“Type D” Stands for Dis-ease

   Have you ever  found yourself  with sweaty hands on a  first date or  felt your heart pound during a scary movie? Then you know you can feel stress in both your mind and body.  Stress:  We’ve all  felt it.  Sometimes stress can be a positive force,  motivating you to perform well  at your piano recital or job interview.  But often — like when you’re stuck in traffic — it’s a negative force.

     Even short–lived,  minor  stress  can  have  an  impact.  You  might  get         a stomach — ache before you have to give a presentation  for example. More major acute stress,  whether caused by a  fight with your spouse or an event like an earthquake or terrorist attack, can have an even bigger impact. Also Multiple studies have shown these sudden stresses — especially anger — can trigger heart attacks, arrhythmias and even sudden death.

    Although this happens mostly in people who already have heart disease, some  people  don’t  know  they have a problem…. until acute stress causes a heart attack or something worse. When  stress  starts  interfering  with your ability to live a normal life  for an extended period,  it can become even more dangerous. The longer the stress last, the worse it is  for both your mind and body. You might feel fatigued, unable to concentrate or irritable for no good reason and it’s because of  the mind and body connection.

    Stress can make existing problems worse.  In  one  study  about  half  the participants saw improvements in chronic headaches after learning how to stop the stress-producing habit of “catastrophizing,”  or constantly thinking negative thoughts about their pain.  Chronic stress  may  also  cause disease, either because of changes in your body or the overeating, smoking and other bad habits people use to cope with stress.

   Job strain — high demands coupled with low decision-making latitude —   is associated with increased risk of  coronary disease.  Also other forms of chronic stress,  such  as  depression  and low levels of  social support,  have  been implicated in increased cardiovascular risk.  Once you’re sick,  stress can also make it harder to recover.

One analysis of past studies, for instance, suggests cardiac patients with so-called “Type D”  personalities – characterized  by  chronic distress – face higher risks of bad outcomes.

What you can do!!

Reducing your stress levels, can not only,  make you feel better right now,  but also,  protect your health long-term.  In one study,  researchers  examined  the  association between “positive affect” — plus feelings like happiness, enjoyment, contentment and  enthusiasm — and  the  development of coronary heart disease  over  a  decade.  They  found that for every one-point increase in positive affect on a five-point scale, the rate        of heart disease dropped by 22 percent.

While the study doesn’t prove that increasing positive affect decreases cardiovascular risks, the researchers recommend boosting your positive affect by making a little time      for enjoyable activities every day.

Other strategies for reducing stress include:

  • Identify what’s causing stress.
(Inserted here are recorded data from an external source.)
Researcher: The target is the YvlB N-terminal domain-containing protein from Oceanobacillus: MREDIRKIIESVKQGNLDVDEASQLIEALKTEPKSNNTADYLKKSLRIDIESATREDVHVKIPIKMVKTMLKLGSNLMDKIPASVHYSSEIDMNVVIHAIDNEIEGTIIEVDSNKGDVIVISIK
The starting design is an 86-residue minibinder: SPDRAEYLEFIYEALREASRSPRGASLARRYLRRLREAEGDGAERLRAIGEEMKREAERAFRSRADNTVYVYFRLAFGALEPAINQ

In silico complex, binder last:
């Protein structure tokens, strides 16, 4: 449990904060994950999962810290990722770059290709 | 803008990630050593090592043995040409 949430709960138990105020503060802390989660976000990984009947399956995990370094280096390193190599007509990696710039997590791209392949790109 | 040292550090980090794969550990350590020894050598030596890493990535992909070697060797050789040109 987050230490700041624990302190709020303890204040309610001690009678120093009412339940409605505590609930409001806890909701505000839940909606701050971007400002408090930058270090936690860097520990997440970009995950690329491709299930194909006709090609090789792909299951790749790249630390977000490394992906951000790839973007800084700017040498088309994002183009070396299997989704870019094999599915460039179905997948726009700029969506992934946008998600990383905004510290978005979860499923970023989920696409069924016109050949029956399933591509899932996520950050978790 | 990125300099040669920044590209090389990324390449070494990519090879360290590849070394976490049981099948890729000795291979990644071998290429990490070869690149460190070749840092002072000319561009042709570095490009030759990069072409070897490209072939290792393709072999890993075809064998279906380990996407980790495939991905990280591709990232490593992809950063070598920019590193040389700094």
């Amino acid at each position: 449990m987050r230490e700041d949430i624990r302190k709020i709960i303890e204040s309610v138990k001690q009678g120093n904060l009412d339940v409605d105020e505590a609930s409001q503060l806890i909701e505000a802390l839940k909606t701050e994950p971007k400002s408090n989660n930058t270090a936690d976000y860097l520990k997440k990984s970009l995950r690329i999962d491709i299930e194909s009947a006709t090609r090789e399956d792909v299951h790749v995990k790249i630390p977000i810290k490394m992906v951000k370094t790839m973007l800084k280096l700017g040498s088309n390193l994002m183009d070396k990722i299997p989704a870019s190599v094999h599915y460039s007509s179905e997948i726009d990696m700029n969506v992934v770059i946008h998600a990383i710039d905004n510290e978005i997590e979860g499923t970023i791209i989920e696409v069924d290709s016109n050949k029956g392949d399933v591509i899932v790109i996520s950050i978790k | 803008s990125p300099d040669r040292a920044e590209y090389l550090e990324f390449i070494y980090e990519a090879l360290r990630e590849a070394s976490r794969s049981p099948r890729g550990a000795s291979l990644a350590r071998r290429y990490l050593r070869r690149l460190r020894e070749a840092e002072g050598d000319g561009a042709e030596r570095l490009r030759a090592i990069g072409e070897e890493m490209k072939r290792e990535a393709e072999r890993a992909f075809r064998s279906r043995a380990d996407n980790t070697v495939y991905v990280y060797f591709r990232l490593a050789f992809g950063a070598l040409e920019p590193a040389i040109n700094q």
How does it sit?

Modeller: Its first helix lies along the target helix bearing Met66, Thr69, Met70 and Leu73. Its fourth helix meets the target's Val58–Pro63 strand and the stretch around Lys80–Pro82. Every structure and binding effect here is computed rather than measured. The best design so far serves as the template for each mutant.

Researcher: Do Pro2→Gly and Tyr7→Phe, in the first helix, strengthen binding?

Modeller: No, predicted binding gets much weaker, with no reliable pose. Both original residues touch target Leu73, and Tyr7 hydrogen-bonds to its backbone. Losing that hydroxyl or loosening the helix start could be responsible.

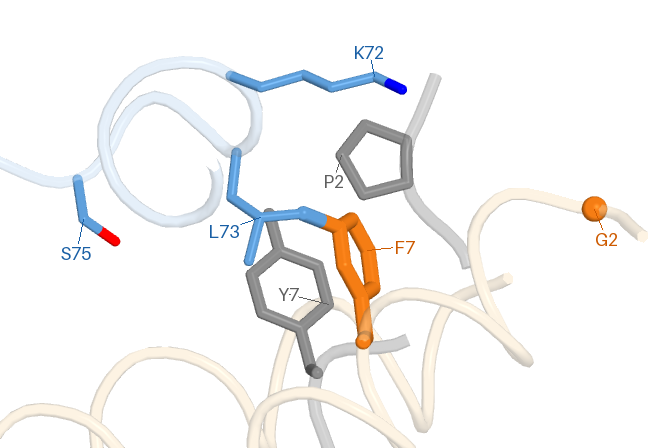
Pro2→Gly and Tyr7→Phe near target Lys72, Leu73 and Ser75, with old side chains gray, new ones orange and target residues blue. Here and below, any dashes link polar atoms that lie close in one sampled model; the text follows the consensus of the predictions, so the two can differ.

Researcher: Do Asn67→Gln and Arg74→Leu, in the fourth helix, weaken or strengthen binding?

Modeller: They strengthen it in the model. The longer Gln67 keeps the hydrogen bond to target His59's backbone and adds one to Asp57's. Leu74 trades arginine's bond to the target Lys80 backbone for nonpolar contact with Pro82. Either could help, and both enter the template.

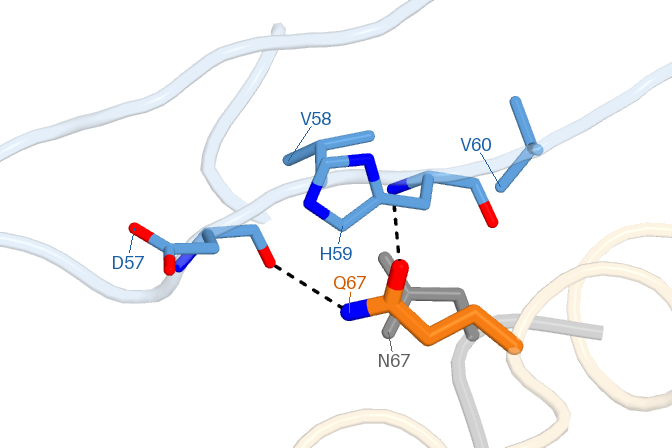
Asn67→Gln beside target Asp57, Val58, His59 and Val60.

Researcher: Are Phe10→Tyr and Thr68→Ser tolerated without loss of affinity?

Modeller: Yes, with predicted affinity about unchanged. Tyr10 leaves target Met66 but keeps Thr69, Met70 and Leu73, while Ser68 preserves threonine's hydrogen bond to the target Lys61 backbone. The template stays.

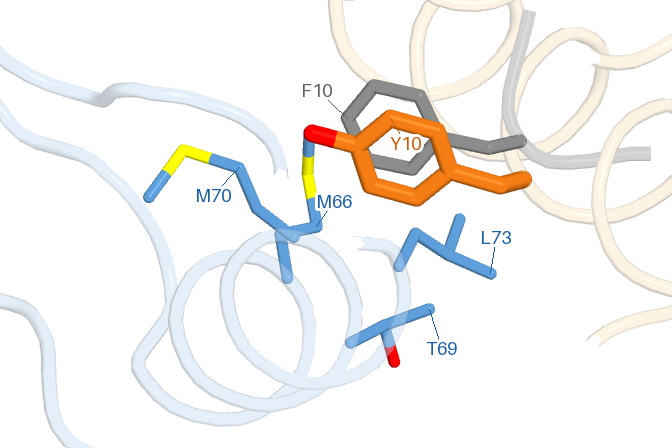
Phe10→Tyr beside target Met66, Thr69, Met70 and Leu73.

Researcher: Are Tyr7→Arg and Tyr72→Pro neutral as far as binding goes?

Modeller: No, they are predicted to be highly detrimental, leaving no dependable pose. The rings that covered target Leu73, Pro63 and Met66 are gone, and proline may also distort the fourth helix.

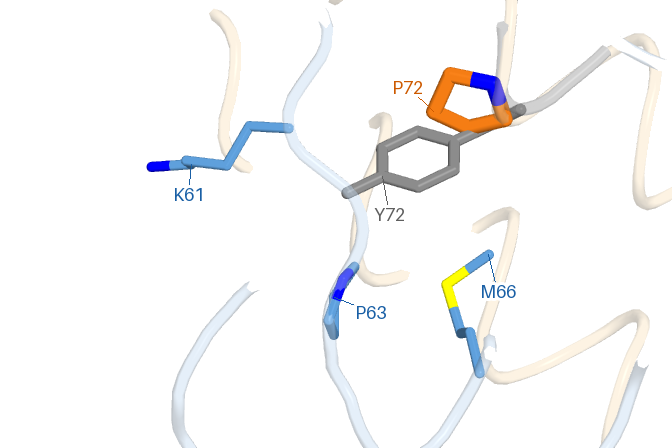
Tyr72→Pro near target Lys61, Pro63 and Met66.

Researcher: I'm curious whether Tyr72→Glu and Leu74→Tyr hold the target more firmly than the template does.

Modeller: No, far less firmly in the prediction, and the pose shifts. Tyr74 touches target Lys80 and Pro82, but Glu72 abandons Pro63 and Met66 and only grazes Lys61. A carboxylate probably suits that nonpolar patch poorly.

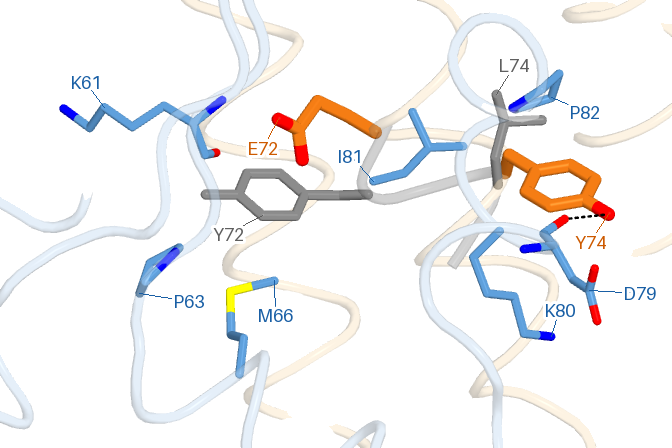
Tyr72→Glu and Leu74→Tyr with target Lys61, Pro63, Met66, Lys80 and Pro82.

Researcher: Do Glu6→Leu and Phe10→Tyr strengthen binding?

Monitor your state of mind throughout the day.     If you feel stressed,  write down the cause,  thoughts and your mood.  Once you know what’s bothering you,  develop a plan for addressing it. That might mean setting more reasonable expectations for yourself or asking for help with household responsibilities, job assignments or other tasks.  List all your commitments,  assess your priorities and then eliminate any tasks that are not absolutely essential.
  • Build strong relationships. Relationships can be a source of stress. Research has found  that  negative,  hostile reactions  with your spouse causes immediate changes in stress-sensitive hormones. But relationships that can serve as stress buffers. Reach out to family members or close friends and let them know you’re having a tough time. They may be able to offer practical assistance,  useful ideas or just a fresh perspective as you begin to tackle whatever’s causing your stress.
  • Walk away when you’re angry. Before you react, take time to regroup by counting to 10.  Then reconsider walking  or other physical activities that can also help you work off steam.  Exercise also increases production of endorphins, that is your body’s natural mood-booster. Commit to a daily walk or other form of exercise — a small step that can make a big difference in reducing stress levels.
  • Rest your mind. According to APA’s 2012 Stress in America survey, stressful lives  keeps more than 40 percent of adults lying awake at night. To help ensure you get the recommended seven or eight hours of shut-eye,  cut back on caffeine,  remove any and all distractions from your life. Such as television or computers from your bedroom and go to bed at the same time each night while setting your own biological clock. Research shows that activities like yoga  and relaxation exercises,  not only,  helps reduce stress, but also boost immune functioning.
  • Fighting Post-Cancer Fatigue.  Also practicing yoga may also help reduce fatigue  in breast cancer survivors.  Researchers in a study  at The Ohio State University of 200 breast cancer survivors  two months  to three years  past  their last surgical or radiation treatment. Found that women who took a 90 minute Hatha Yoga Class twice a week for 12 weeks reported nearly 60 percent less fatigue six months after the class than women who took no yoga.
  • Get help.  If you continue to feel overwhelmed,  consult with a psychologist or other licensed mental health professional who can help you learn how to manage your stress effectively.  He or she can also help you identify situations or behaviors that contribute to your chronic stress and then develop an action plan for changing them.